To do: Transcribe the listing from its top line through the line with "The opening mutant". Keep it exact, both ends included, and add nothing.

Provided data:
Start of Block

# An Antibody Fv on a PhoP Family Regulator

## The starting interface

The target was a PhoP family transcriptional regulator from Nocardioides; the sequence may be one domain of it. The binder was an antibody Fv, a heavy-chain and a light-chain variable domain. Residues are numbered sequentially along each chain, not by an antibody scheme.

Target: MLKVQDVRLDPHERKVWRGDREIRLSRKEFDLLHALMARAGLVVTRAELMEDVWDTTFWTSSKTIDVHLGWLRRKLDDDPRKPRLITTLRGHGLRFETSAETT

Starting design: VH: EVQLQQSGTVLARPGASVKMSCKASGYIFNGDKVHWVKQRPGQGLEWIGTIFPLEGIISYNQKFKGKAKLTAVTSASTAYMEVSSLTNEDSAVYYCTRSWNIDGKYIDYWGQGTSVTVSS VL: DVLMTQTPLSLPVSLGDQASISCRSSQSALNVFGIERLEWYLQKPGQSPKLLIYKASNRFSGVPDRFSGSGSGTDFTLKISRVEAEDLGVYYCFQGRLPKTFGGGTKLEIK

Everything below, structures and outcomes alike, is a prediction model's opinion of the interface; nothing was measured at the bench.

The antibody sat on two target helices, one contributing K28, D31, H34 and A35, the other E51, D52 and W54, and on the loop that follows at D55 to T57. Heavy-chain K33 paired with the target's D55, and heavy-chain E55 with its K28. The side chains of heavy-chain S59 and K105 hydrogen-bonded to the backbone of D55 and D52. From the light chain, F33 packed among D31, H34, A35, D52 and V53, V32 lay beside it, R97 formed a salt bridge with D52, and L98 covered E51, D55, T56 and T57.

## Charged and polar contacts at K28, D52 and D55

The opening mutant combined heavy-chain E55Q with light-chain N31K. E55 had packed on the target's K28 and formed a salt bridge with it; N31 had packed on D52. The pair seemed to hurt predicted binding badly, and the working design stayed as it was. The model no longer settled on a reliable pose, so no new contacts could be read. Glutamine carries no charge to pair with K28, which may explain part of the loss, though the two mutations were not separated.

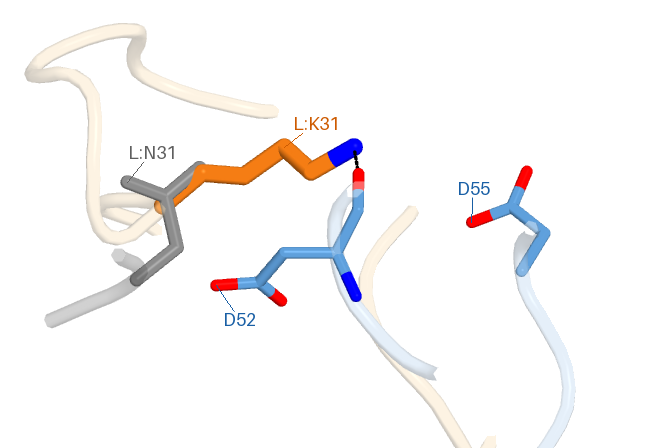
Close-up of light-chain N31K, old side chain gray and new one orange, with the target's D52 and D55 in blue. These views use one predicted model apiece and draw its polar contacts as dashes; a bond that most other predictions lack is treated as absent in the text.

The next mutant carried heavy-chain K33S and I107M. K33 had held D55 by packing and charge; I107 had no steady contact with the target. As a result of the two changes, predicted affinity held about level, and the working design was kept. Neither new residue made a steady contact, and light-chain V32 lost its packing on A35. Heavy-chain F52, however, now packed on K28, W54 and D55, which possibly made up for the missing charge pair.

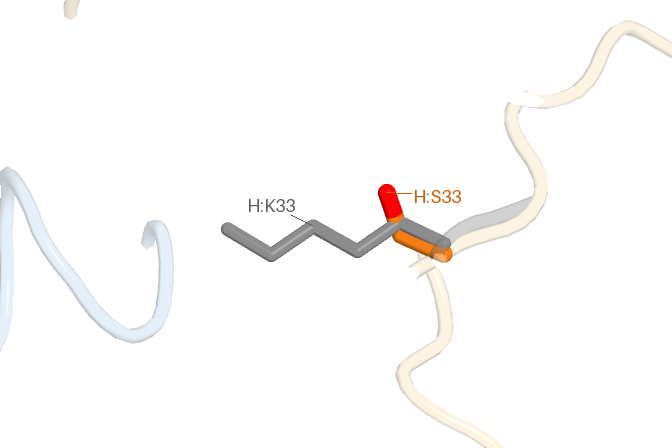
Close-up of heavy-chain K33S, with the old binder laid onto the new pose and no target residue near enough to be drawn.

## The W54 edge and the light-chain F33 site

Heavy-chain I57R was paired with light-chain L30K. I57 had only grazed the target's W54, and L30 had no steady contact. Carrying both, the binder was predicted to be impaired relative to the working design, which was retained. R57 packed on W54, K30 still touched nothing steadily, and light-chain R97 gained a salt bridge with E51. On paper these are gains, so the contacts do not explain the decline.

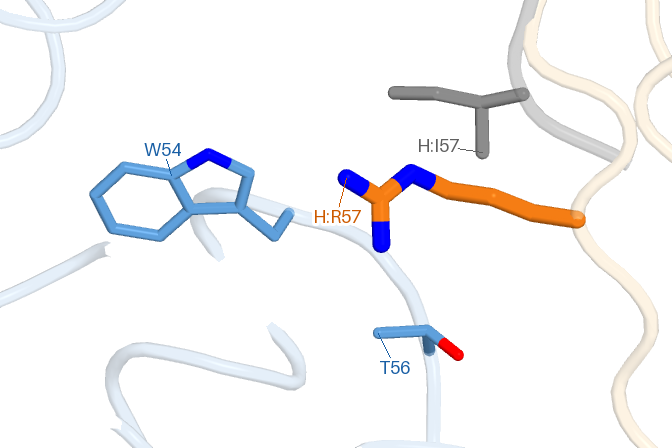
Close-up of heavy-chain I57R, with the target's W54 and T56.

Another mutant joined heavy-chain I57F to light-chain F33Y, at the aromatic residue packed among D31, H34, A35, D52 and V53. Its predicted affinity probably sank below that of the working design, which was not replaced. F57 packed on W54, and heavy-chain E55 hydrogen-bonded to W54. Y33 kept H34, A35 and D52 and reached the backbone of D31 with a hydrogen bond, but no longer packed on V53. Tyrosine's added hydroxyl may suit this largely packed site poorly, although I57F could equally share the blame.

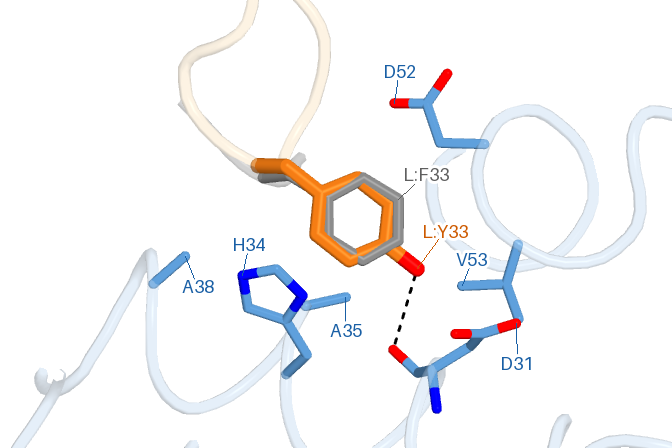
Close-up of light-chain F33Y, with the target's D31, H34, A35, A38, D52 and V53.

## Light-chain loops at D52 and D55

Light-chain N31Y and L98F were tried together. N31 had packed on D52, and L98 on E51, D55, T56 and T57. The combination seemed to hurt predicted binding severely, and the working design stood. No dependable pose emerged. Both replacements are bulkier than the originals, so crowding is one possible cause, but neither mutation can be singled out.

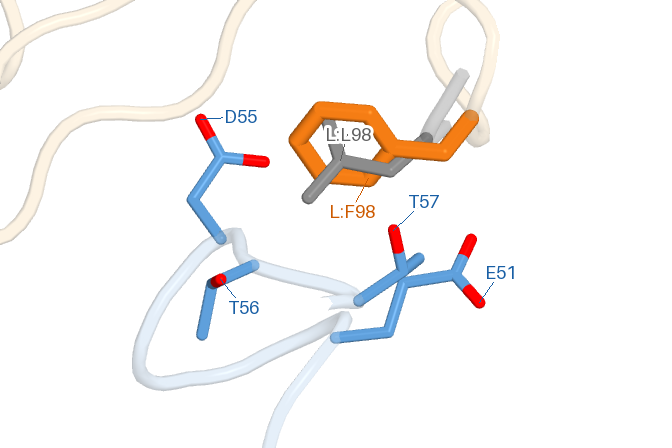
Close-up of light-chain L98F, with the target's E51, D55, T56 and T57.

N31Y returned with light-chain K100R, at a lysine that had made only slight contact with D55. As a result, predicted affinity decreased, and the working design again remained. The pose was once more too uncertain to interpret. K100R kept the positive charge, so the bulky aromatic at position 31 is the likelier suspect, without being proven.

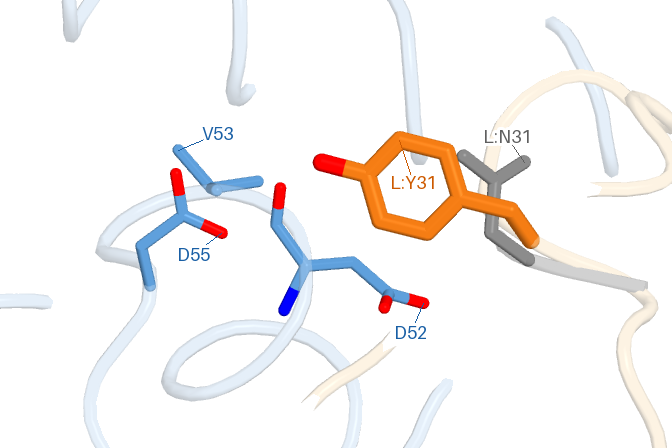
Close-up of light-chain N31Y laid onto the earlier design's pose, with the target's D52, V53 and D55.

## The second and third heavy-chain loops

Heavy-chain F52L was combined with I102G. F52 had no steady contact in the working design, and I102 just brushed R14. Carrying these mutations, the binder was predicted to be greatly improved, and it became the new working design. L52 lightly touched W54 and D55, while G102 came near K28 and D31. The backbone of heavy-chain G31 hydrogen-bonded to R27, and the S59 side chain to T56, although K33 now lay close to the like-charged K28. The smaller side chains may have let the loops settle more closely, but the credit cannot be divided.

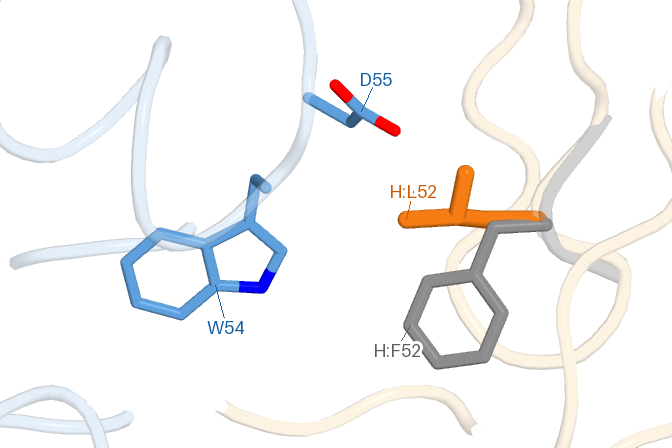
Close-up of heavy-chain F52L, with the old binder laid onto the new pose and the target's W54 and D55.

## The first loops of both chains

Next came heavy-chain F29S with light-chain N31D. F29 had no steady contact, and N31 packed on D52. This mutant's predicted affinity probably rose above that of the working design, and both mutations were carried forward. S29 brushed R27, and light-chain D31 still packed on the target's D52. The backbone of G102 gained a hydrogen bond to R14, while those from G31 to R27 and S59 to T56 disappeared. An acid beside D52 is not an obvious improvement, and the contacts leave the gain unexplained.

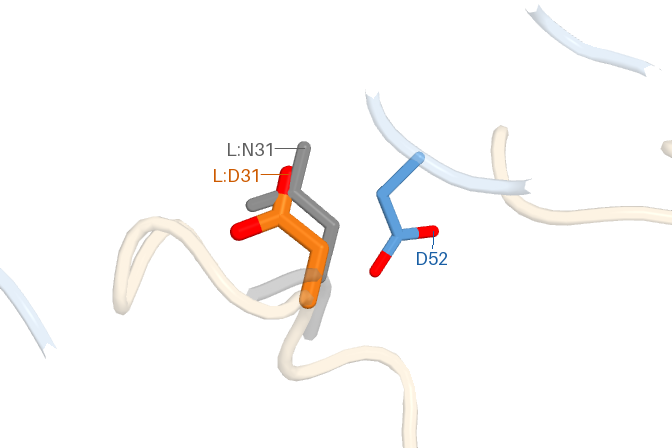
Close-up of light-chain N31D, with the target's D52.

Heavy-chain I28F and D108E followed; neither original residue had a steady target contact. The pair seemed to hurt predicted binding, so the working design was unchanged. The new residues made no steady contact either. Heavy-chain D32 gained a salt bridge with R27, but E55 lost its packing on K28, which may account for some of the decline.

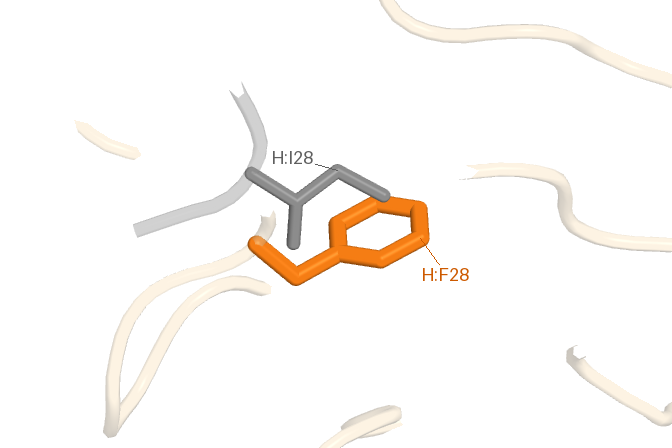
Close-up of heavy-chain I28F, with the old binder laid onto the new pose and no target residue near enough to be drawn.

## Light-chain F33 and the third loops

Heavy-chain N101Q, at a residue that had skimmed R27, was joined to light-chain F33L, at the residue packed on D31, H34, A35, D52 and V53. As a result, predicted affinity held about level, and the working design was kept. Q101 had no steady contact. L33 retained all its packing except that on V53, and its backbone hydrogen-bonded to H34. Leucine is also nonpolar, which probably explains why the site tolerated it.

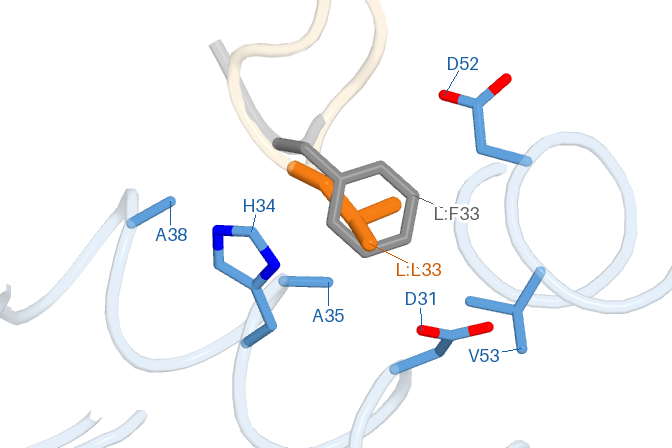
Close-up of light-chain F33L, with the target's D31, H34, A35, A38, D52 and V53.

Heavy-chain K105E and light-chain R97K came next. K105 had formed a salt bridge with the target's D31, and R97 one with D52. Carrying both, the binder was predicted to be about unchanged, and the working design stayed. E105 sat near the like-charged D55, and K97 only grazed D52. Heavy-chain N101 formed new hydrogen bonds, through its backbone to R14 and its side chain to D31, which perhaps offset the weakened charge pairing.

End of Block

Output for this exercise:
# An Antibody Fv on a PhoP Family Regulator

## The starting interface

The target was a PhoP family transcriptional regulator from Nocardioides; the sequence may be one domain of it. The binder was an antibody Fv, a heavy-chain and a light-chain variable domain. Residues are numbered sequentially along each chain, not by an antibody scheme.

Target: MLKVQDVRLDPHERKVWRGDREIRLSRKEFDLLHALMARAGLVVTRAELMEDVWDTTFWTSSKTIDVHLGWLRRKLDDDPRKPRLITTLRGHGLRFETSAETT

Starting design: VH: EVQLQQSGTVLARPGASVKMSCKASGYIFNGDKVHWVKQRPGQGLEWIGTIFPLEGIISYNQKFKGKAKLTAVTSASTAYMEVSSLTNEDSAVYYCTRSWNIDGKYIDYWGQGTSVTVSS VL: DVLMTQTPLSLPVSLGDQASISCRSSQSALNVFGIERLEWYLQKPGQSPKLLIYKASNRFSGVPDRFSGSGSGTDFTLKISRVEAEDLGVYYCFQGRLPKTFGGGTKLEIK

Everything below, structures and outcomes alike, is a prediction model's opinion of the interface; nothing was measured at the bench.

The antibody sat on two target helices, one contributing K28, D31, H34 and A35, the other E51, D52 and W54, and on the loop that follows at D55 to T57. Heavy-chain K33 paired with the target's D55, and heavy-chain E55 with its K28. The side chains of heavy-chain S59 and K105 hydrogen-bonded to the backbone of D55 and D52. From the light chain, F33 packed among D31, H34, A35, D52 and V53, V32 lay beside it, R97 formed a salt bridge with D52, and L98 covered E51, D55, T56 and T57.

## Charged and polar contacts at K28, D52 and D55

The opening mutant combined heavy-chain E55Q with light-chain N31K. E55 had packed on the target's K28 and formed a salt bridge with it; N31 had packed on D52. The pair seemed to hurt predicted binding badly, and the working design stayed as it was. The model no longer settled on a reliable pose, so no new contacts could be read. Glutamine carries no charge to pair with K28, which may explain part of the loss, though the two mutations were not separated.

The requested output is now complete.